Rough eventually moved on to play for Hibernian in 1982 after 13 years at Thistle. However, he had no say on the destination when his departure finally came. “The club needed money,” he said. “Molly Stallon, the secretary, told me I had to come in to Firhill at five o’clock one evening. Peter Cormack, the manager, didn’t know anything about it. He told me: ‘I’ve just been told you’ve been sold to Hibs’.
“Back in those days we didn’t have agents, you couldn’t manipulate a move, you couldn’t say ‘right, I’m not playing’. It just didn’t work like that.”
So what does Rough think of Dedryck Boyata, who this week declined to play for Celtic in the Champions League qualifier against AEK Athens in Greece despite his manager Brendan Rodgers insisting the Belgian centre half was fit, and his conduct?
“For me, it all boils down to whether he was or wasn’t injured,” he said. “But you know what like players are now – a wee twinge in their leg means they’re not fit. How do you argue with them?”

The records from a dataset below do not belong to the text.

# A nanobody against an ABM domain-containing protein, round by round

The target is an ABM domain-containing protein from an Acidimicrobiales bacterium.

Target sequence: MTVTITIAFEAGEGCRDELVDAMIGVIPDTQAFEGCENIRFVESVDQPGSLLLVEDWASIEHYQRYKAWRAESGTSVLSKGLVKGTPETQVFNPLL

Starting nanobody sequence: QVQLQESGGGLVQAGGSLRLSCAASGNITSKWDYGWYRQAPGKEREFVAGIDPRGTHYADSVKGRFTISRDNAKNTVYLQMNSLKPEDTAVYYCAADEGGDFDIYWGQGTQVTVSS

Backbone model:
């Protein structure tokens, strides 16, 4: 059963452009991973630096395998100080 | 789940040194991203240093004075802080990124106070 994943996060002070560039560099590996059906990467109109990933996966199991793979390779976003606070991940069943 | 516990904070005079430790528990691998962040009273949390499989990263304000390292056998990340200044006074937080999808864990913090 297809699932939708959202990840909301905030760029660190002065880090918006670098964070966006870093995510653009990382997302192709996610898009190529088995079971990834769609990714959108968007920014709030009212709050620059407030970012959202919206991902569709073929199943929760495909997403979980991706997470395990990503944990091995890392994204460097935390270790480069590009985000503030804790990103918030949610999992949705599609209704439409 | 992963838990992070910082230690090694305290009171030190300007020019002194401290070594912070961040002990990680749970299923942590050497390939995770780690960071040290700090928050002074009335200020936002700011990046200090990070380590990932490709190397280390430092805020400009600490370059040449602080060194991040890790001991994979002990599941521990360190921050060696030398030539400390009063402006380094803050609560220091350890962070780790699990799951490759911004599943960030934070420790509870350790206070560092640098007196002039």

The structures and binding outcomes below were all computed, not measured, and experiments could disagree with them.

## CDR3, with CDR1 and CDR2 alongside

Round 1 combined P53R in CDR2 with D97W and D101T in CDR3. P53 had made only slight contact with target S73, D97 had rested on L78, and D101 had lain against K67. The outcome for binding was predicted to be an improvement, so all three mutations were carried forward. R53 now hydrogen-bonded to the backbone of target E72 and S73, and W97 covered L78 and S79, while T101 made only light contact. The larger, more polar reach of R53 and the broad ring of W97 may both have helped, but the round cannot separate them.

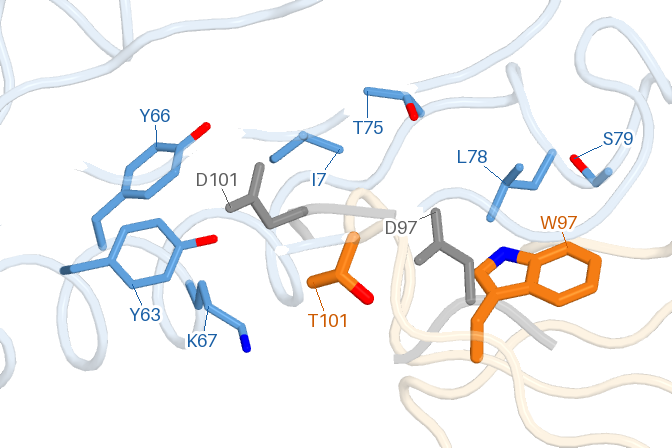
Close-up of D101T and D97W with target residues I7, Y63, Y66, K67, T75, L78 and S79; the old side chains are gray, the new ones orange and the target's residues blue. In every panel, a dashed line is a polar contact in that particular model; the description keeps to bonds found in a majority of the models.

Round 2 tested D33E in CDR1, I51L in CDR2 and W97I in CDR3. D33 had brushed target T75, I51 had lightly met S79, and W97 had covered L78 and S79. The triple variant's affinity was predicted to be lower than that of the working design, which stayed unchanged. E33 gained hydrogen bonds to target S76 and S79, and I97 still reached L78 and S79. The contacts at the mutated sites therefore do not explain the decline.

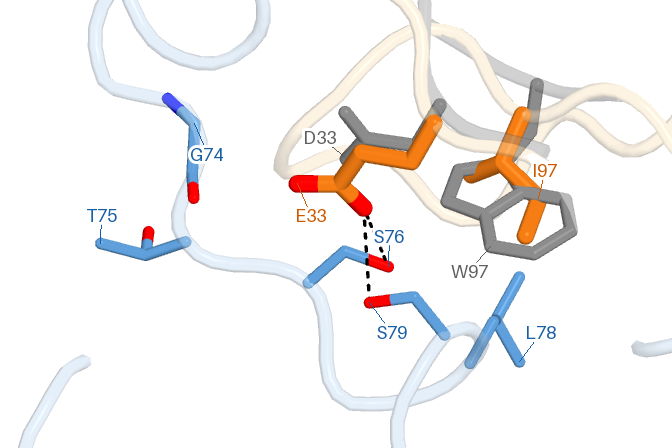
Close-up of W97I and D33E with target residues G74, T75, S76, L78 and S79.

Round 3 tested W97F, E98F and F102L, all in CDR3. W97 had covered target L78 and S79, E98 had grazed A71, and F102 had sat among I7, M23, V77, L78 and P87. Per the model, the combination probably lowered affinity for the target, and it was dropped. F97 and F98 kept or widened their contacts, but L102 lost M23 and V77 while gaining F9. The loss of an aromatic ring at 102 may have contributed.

Footballers practically needed to lose a limb to be excused from a big game when the man from the Gorbals plied his trade. “I played for Scotland against Belgium in 1979 with a broken toe after a horse stood on my foot,” he said.
“My wife had a horse and the day before the squad met up I took it out into a field. A rabbit ran out in front of it and it jumped up and landed on my foot.
“I went straight to Jock Stein and told him: ‘I’ve broken a bone in my foot!’ He said: ‘You’re playing!’ Somebody came up with an idea to cut a hole in my boot. Wee Jimmy Steele (the Scotland masseur) painted my sock black so nobody knew.”
Rough won the vast majority of his 53 international caps under Stein – no mean feat given the latter’s renowned disregard for goalkeepers - and shudders to think how the legendary manager would have handled the Boyata situation. “Jock would have kicked him down the biggest flight of stairs at Parkhead,” he said. “He would never have got away with that.”
Rough spent half a season at Celtic, the club he had grown up supporting, himself when he was 36. He only made seven appearances, but, unsurprisingly for such a glass-half-full character, loved every minute of it. Playing under Billy McNeill was a particular thrill.
“Billy was a fantastic guy,” he said. “He has never let me forget that he missed Celtic’s defeat to Thistle in the 1971 League Cup final. Every time I see him he says: ‘If I’d been playing that day it would have been different!’”
Dave McParland, the manager who oversaw that epic 4-1 triumph, died last month aged 83. Thistle didn’t allow his sad passing go unmarked. Rough and his cup-winning team mates returned to Firhill and led a minute’s applause before kick-off in their cup game against Morton.
Rough knows some things matter more down Maryhill way than money. “When we played it was all about pulling on that Thistle jersey, about putting a smile on the fans’ faces. The cash was incidental. It is just what it was.
“It was a love affair between me and Thistle.”